We still do not know whether or under what circumstances the Prx present as sulfenic acid, as disulfide, gluthionylated, or as the hyperoxidized sulfinic acid (or all of them) would serve as the recognizable transducer of the signal for H₂O₂ concentration. Recent results point to the involvement of C_P sulfenic acid in the formation of mixed disulfides of target protein thiols with PRDX1 and PRDX2 in cells subject to mild H₂O₂ exposure.²⁷ The involvement of the reduction reaction, by thioredoxin or alternative reductants, in the modulation of the distribution of the three catalytic species of Prx (thiol, sulfenic acid, and disulfide) requires further research.
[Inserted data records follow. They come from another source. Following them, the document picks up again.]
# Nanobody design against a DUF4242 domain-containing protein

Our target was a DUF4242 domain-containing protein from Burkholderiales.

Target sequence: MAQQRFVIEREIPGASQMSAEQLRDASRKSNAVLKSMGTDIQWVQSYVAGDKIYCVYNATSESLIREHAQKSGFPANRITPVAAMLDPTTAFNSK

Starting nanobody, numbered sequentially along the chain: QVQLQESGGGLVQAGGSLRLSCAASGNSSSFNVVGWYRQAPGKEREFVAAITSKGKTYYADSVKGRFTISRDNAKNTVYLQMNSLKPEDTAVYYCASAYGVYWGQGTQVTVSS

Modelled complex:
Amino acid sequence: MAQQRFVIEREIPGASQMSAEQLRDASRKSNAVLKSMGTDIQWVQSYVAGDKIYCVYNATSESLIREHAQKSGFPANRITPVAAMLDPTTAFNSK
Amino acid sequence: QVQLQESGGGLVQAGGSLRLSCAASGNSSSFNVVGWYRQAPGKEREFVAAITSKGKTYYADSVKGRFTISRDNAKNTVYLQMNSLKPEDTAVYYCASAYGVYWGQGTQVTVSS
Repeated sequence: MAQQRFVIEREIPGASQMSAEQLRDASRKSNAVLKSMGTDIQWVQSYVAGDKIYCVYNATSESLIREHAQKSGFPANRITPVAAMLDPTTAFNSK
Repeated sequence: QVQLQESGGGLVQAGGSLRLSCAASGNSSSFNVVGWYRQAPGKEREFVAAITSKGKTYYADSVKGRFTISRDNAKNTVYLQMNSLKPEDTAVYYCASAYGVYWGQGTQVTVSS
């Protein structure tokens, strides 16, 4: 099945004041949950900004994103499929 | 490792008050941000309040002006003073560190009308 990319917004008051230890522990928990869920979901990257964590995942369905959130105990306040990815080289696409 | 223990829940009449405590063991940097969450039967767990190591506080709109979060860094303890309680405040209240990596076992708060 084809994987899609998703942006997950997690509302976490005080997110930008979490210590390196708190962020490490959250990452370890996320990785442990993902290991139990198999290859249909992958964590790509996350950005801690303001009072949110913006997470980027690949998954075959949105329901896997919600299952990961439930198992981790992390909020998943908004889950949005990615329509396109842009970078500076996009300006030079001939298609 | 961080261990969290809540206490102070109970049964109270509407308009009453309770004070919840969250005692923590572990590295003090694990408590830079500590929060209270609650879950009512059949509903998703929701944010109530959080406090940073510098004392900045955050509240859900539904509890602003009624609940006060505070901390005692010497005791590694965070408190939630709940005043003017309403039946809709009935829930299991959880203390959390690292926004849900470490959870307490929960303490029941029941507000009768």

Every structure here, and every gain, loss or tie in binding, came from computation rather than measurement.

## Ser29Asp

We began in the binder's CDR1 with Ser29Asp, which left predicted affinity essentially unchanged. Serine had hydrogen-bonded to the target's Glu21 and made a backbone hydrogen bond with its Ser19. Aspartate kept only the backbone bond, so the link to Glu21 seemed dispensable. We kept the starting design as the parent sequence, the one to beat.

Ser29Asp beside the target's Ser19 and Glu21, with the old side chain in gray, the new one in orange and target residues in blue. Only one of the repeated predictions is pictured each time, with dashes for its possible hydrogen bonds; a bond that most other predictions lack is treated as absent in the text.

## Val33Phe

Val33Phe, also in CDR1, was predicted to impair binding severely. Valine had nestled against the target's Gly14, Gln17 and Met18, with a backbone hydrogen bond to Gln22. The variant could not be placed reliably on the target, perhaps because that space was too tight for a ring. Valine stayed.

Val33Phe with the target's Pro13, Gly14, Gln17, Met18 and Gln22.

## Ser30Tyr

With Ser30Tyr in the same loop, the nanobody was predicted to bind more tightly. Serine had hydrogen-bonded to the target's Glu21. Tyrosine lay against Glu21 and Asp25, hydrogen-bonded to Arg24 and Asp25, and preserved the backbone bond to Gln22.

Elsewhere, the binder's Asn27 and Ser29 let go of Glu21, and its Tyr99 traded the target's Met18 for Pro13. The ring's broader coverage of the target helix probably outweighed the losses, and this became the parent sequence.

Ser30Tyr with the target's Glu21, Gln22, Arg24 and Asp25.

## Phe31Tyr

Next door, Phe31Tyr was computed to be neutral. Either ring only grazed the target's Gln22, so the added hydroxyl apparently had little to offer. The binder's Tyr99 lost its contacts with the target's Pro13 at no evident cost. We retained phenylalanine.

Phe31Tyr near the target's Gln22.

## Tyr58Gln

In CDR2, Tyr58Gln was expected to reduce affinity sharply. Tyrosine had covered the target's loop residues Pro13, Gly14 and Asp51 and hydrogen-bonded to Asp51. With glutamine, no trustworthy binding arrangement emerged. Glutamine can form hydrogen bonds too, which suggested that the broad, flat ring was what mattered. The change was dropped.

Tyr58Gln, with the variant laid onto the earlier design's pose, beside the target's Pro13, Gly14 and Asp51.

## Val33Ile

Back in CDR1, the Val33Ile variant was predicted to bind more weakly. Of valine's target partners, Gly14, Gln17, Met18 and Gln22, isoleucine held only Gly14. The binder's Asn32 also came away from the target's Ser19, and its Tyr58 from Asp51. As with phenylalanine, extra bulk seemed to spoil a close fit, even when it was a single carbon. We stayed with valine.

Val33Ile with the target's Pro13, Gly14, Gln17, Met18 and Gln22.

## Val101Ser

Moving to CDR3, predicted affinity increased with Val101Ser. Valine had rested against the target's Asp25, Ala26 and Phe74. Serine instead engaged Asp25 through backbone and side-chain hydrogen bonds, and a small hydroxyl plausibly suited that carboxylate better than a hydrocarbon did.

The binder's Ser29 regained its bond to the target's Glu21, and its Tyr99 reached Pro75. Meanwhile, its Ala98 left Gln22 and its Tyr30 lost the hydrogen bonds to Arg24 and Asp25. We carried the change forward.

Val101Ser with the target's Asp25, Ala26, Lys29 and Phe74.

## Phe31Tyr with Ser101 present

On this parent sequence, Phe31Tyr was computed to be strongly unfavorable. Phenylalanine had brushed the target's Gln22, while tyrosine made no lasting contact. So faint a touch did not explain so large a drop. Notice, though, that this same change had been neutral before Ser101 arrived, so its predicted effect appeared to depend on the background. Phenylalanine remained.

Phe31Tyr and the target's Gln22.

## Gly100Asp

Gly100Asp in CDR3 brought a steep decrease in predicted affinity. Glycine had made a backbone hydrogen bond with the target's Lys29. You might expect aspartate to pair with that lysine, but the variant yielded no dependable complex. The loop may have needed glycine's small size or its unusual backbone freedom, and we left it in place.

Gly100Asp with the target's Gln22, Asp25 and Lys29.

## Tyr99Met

Detailed kinetic studies are needed, beginning with the systems of reduction of Prx by thioredoxins and exploring further the alternative redox partners that may relay the signal. In any case, we currently know that the Prx properties (i.e., structures, dynamics, and kinetic rate constants) are clearly tunable and have been adapted to fulfill their biological niche in ways that we are just beginning to understand.
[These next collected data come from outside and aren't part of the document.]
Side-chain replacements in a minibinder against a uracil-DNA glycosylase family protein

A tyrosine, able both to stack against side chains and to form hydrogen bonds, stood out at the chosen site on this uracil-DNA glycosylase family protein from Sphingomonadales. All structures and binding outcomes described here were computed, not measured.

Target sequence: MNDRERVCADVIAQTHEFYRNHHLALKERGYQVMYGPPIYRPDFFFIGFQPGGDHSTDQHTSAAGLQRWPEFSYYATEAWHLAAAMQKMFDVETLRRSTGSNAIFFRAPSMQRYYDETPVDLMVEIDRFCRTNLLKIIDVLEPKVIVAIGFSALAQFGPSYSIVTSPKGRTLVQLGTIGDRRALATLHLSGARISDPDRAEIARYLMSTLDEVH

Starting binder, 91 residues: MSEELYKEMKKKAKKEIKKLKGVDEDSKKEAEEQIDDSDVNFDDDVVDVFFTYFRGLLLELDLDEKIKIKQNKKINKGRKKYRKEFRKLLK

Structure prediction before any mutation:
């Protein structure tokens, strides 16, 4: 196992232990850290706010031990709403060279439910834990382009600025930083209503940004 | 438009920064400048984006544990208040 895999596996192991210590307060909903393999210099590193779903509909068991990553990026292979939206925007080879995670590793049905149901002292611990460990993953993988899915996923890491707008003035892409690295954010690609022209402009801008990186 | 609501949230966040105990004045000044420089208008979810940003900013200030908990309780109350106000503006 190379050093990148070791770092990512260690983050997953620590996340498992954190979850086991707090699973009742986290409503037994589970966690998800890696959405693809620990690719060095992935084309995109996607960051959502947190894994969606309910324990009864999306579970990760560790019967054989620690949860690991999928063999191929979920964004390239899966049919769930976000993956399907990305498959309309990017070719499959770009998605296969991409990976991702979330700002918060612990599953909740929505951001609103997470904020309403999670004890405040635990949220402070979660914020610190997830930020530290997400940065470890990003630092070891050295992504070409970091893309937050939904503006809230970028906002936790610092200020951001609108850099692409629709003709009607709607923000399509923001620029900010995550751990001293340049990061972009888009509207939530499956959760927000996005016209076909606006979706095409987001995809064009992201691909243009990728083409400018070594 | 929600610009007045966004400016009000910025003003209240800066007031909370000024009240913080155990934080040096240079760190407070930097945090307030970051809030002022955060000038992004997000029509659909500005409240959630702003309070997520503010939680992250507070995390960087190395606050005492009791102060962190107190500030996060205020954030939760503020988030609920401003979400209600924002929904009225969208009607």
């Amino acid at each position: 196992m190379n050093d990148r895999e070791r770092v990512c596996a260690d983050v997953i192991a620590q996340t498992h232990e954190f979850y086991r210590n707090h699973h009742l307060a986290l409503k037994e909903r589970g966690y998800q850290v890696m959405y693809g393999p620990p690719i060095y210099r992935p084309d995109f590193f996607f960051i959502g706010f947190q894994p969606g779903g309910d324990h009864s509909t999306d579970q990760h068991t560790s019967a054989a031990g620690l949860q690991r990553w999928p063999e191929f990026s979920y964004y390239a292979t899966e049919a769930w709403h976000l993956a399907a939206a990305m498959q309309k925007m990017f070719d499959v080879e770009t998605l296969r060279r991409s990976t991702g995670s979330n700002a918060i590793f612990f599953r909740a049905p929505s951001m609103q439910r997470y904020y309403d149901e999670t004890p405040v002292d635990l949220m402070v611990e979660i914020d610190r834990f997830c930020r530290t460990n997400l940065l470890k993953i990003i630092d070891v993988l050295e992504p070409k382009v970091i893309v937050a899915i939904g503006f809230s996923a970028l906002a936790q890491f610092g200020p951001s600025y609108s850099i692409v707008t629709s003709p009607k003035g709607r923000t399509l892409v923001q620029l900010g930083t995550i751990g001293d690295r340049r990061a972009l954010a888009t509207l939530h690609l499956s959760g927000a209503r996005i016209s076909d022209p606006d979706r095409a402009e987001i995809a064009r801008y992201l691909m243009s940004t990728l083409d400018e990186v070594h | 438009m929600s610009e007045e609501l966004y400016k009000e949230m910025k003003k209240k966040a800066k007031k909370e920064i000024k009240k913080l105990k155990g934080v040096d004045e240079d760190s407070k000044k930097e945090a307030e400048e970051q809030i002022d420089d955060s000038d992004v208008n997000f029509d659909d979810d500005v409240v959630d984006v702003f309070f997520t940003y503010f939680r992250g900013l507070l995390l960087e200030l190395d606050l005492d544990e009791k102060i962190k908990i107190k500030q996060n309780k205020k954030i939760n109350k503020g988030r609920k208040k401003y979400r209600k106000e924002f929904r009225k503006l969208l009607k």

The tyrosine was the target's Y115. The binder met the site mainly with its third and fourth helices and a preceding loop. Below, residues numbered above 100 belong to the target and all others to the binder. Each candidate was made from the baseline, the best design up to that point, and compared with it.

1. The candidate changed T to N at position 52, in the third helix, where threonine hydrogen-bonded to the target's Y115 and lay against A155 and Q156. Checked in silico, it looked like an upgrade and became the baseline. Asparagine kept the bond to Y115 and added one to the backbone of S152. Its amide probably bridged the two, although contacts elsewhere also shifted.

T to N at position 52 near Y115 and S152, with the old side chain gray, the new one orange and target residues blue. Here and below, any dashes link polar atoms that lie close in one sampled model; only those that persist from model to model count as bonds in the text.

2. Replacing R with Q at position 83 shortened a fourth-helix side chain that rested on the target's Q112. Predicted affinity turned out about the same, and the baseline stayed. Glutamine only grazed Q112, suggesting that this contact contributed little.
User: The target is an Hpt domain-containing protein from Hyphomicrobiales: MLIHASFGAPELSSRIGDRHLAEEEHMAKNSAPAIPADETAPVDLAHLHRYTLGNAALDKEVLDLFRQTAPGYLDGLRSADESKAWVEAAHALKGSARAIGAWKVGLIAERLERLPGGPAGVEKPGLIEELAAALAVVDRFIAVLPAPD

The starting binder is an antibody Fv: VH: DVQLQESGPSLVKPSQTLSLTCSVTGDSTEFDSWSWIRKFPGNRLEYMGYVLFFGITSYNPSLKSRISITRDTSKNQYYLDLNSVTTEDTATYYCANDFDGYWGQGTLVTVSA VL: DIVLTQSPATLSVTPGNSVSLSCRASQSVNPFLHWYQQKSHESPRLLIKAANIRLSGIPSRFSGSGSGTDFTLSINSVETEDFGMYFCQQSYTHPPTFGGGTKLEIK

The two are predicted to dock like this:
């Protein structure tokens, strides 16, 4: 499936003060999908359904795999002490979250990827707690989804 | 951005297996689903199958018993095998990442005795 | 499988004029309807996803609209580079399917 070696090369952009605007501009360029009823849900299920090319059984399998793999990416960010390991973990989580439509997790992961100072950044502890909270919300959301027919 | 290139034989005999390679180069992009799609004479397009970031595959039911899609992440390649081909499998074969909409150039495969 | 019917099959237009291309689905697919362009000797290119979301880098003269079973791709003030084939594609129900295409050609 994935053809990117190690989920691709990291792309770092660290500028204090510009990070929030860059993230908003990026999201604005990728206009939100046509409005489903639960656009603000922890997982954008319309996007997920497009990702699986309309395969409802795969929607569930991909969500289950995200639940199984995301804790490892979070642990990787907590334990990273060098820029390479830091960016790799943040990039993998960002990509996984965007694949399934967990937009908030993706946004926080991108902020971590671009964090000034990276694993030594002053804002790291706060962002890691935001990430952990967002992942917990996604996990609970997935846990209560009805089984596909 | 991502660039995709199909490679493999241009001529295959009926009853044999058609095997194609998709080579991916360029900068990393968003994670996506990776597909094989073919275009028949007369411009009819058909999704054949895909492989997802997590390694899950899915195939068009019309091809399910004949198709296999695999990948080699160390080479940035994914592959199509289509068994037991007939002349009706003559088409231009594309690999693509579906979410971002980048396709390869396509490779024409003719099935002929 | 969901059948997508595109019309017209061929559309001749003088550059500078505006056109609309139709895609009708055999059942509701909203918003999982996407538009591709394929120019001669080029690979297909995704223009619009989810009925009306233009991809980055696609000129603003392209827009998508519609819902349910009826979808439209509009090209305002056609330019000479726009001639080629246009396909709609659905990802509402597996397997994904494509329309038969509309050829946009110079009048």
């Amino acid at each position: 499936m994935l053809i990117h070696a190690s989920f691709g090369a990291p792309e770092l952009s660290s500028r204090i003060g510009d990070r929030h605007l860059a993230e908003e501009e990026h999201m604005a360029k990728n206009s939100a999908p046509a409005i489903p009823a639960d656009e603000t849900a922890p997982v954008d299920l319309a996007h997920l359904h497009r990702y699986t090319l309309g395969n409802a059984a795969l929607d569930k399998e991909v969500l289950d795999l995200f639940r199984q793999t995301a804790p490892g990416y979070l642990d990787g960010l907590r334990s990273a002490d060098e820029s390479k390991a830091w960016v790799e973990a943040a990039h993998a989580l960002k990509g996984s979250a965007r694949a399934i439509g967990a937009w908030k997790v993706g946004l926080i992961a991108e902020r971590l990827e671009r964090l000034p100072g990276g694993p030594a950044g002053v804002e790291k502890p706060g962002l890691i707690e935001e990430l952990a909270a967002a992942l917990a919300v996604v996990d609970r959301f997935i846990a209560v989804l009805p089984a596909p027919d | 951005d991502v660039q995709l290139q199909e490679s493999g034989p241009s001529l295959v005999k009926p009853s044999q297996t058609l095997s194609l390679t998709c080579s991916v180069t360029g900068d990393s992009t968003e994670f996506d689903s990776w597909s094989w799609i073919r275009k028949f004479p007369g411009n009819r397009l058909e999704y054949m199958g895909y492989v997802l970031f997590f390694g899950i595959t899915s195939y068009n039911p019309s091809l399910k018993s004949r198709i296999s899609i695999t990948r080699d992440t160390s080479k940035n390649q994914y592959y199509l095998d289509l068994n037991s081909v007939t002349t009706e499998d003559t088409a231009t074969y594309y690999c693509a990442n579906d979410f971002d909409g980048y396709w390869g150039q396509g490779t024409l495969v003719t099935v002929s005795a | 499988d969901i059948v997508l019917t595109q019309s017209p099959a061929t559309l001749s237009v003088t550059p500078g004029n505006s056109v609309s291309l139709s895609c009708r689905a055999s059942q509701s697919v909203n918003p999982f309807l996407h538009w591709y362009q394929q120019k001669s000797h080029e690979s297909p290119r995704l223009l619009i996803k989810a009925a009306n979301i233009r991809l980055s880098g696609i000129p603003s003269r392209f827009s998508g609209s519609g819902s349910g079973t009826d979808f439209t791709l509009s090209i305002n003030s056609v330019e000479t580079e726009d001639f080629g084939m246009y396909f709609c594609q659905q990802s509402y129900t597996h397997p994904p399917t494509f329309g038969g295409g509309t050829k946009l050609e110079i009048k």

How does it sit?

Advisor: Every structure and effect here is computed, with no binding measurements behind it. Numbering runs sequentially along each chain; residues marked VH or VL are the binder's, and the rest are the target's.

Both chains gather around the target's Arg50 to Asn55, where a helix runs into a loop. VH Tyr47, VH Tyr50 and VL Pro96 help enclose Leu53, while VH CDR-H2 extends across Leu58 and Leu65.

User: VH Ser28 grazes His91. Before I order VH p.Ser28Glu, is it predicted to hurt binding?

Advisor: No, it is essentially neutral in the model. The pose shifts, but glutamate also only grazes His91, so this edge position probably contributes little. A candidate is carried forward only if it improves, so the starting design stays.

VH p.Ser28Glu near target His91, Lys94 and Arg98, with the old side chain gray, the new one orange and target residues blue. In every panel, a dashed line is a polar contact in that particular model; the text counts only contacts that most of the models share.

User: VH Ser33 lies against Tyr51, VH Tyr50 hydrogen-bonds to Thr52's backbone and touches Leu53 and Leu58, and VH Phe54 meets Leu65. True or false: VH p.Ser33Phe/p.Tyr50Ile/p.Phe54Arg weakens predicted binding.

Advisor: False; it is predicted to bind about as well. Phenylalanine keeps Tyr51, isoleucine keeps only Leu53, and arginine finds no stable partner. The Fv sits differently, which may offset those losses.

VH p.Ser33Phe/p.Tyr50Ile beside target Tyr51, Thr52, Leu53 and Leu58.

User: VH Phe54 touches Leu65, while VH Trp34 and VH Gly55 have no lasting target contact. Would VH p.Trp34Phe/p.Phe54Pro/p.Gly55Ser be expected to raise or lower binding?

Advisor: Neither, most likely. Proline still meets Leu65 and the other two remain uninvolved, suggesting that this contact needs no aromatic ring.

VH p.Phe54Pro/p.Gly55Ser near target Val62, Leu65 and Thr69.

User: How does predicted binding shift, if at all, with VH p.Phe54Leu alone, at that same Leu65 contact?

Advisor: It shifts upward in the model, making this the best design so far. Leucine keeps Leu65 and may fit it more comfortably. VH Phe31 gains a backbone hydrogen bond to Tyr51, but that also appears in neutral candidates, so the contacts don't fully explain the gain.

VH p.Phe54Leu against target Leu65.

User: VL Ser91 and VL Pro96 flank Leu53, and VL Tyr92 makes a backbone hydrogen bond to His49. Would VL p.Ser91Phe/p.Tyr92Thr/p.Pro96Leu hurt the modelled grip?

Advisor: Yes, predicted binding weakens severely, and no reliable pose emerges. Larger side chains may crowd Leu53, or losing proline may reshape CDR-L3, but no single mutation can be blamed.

In summary, by evaluating the disulfide bond formation rate constant across a pH range among a set of Prx with distinct features and roles in biology, we have determined the functional pK_a values of both the C_P sulfenic acid and C_R thiol for each. As expected, disulfide bond formation proceeding by the nucleophilic attack of the deprotonated C_R on the protonated, electrophilic C_P sulfenic acid is the most efficient (by >30-fold) versus the next fastest reaction (between the C_R thiolate and C_P sulfenate), while the contributions of reactions involving the protonated C_R are negligibly small. In all four Prx studied (PRDX1, PRDX2, PRDX5, and AhpC), the maximal potential rate of disulfide bond formation is never reached because of the higher pK_a of the C_R thiol relative to that of the C_P sulfenic acid (limiting the maximal observed rate constant to approximately 12−30-fold lower than the rate constant of the optimal redox forms of C_P and C_R). Where the disulfide bond formation rate is slowest, in PRDX2, stoichiometric amounts of H₂O₂ can still be rapidly reduced (comparable to the case for the other major cytosolic Prx, PRDX1), but as H₂O₂ concentrations increase and turnover of the system is required, disulfide bond formation rapidly becomes a bottleneck that favors flux through PRDX1 rather than PRDX2, even if reductant availability becomes an issue. This supports the possibility that PRDX2 redox status, which is strongly shifted at [H₂O₂]_ss values of >4 nM, is used by the cell as a threshold sensor of H₂O₂ levels for the purpose of regulating cell signaling processes.